Work to complete:
Exclude the pictures, then repeat exactly each line from the one containing "Student: Does Tyr29→Gln" to the final line of the records that follow.

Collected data
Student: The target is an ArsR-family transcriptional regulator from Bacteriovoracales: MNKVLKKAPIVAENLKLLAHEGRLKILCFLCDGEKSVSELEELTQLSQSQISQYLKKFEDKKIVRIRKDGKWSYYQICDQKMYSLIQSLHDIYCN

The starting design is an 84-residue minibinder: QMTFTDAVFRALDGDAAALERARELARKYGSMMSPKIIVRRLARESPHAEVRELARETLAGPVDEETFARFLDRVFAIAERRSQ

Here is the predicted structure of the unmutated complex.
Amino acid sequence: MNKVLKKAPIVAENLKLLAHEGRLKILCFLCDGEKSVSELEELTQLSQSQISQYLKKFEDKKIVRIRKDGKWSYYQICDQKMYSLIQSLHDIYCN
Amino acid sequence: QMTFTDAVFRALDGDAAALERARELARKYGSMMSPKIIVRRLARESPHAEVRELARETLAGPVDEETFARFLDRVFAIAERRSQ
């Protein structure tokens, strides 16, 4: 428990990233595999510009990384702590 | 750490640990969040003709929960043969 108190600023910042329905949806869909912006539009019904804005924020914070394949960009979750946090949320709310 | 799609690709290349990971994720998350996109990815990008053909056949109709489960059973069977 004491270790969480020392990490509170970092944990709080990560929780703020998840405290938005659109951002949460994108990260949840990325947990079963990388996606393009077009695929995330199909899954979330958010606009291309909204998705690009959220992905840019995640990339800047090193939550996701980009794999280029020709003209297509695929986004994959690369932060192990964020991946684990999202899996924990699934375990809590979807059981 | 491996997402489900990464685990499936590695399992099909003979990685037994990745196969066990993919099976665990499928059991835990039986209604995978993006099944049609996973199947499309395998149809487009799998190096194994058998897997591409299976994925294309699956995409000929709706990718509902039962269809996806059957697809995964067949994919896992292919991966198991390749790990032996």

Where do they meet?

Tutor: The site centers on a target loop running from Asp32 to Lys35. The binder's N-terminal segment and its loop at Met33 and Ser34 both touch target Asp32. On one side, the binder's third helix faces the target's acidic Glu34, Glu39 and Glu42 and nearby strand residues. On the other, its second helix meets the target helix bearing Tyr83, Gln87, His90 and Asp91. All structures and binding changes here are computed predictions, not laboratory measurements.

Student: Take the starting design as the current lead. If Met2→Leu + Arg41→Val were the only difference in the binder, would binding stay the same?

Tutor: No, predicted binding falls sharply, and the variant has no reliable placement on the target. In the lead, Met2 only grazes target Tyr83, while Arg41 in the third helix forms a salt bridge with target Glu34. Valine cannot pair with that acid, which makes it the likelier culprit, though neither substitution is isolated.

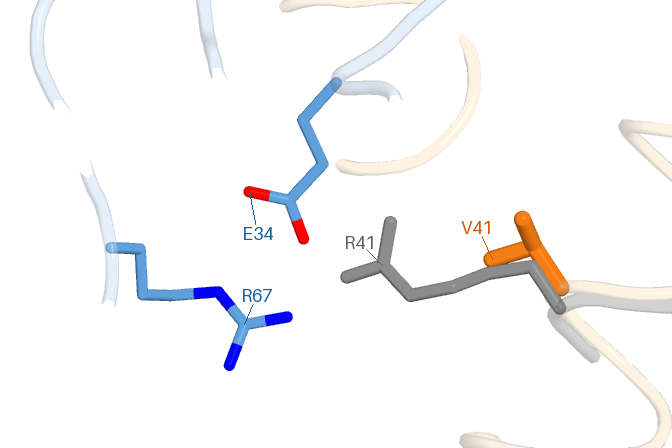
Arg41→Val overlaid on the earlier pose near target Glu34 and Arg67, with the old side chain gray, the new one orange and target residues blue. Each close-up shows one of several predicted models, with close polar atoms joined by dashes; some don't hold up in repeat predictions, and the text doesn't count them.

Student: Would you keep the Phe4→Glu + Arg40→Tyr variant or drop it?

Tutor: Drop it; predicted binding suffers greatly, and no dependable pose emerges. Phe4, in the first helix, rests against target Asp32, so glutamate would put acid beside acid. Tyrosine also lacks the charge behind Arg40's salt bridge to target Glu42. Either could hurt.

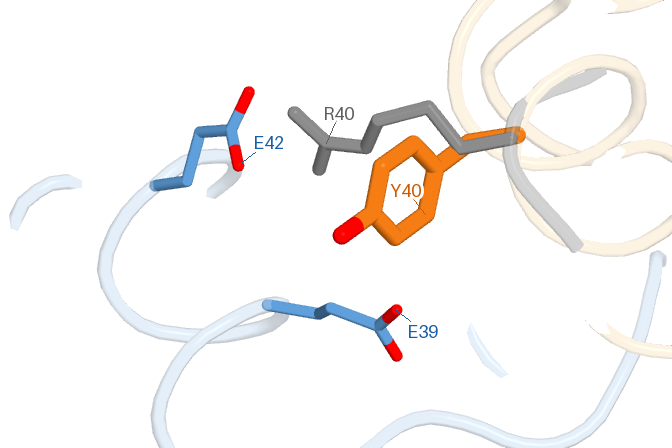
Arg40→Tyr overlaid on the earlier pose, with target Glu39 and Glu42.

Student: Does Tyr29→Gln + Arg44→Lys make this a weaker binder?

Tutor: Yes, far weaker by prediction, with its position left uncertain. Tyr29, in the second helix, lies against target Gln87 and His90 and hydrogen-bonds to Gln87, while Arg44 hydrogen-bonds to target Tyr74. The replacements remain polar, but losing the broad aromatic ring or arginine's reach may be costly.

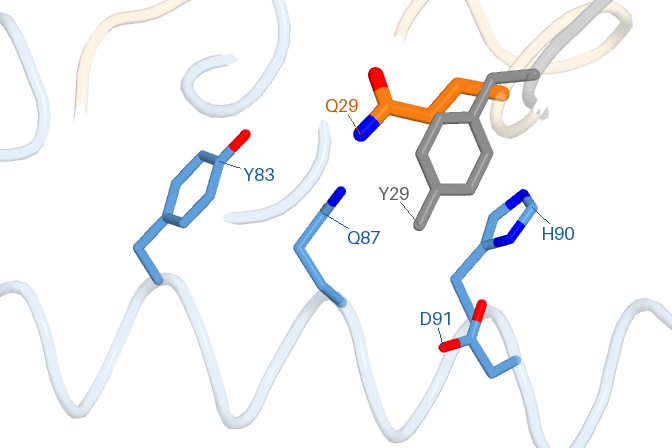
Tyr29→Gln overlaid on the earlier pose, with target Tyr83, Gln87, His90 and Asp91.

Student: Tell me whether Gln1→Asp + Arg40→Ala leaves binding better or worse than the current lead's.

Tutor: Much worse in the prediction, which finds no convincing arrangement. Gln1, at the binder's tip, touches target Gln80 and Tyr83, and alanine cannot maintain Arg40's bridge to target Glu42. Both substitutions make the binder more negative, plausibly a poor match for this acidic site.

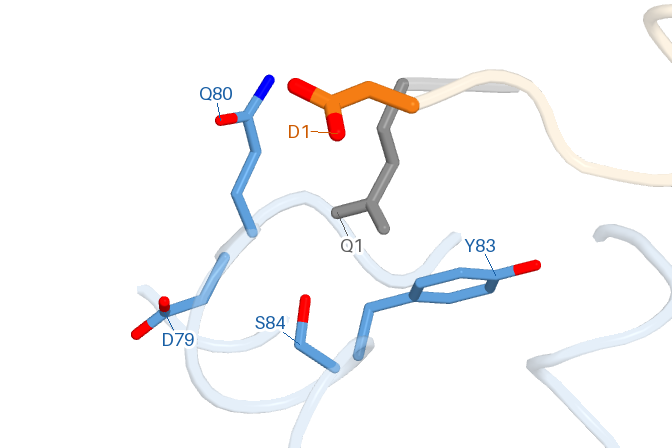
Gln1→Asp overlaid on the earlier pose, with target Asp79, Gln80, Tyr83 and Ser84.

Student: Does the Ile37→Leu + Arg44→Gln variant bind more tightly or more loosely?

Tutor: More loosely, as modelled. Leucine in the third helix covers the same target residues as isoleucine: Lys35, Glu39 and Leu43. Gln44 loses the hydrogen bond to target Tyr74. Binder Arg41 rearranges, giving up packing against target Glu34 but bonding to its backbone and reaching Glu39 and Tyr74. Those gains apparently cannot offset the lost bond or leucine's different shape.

Answer to the problem:
Student: Does Tyr29→Gln + Arg44→Lys make this a weaker binder?

Tutor: Yes, far weaker by prediction, with its position left uncertain. Tyr29, in the second helix, lies against target Gln87 and His90 and hydrogen-bonds to Gln87, while Arg44 hydrogen-bonds to target Tyr74. The replacements remain polar, but losing the broad aromatic ring or arginine's reach may be costly.

Tyr29→Gln overlaid on the earlier pose, with target Tyr83, Gln87, His90 and Asp91.

Student: Tell me whether Gln1→Asp + Arg40→Ala leaves binding better or worse than the current lead's.

Tutor: Much worse in the prediction, which finds no convincing arrangement. Gln1, at the binder's tip, touches target Gln80 and Tyr83, and alanine cannot maintain Arg40's bridge to target Glu42. Both substitutions make the binder more negative, plausibly a poor match for this acidic site.

Gln1→Asp overlaid on the earlier pose, with target Asp79, Gln80, Tyr83 and Ser84.

Student: Does the Ile37→Leu + Arg44→Gln variant bind more tightly or more loosely?

Tutor: More loosely, as modelled. Leucine in the third helix covers the same target residues as isoleucine: Lys35, Glu39 and Leu43. Gln44 loses the hydrogen bond to target Tyr74. Binder Arg41 rearranges, giving up packing against target Glu34 but bonding to its backbone and reaching Glu39 and Tyr74. Those gains apparently cannot offset the lost bond or leucine's different shape.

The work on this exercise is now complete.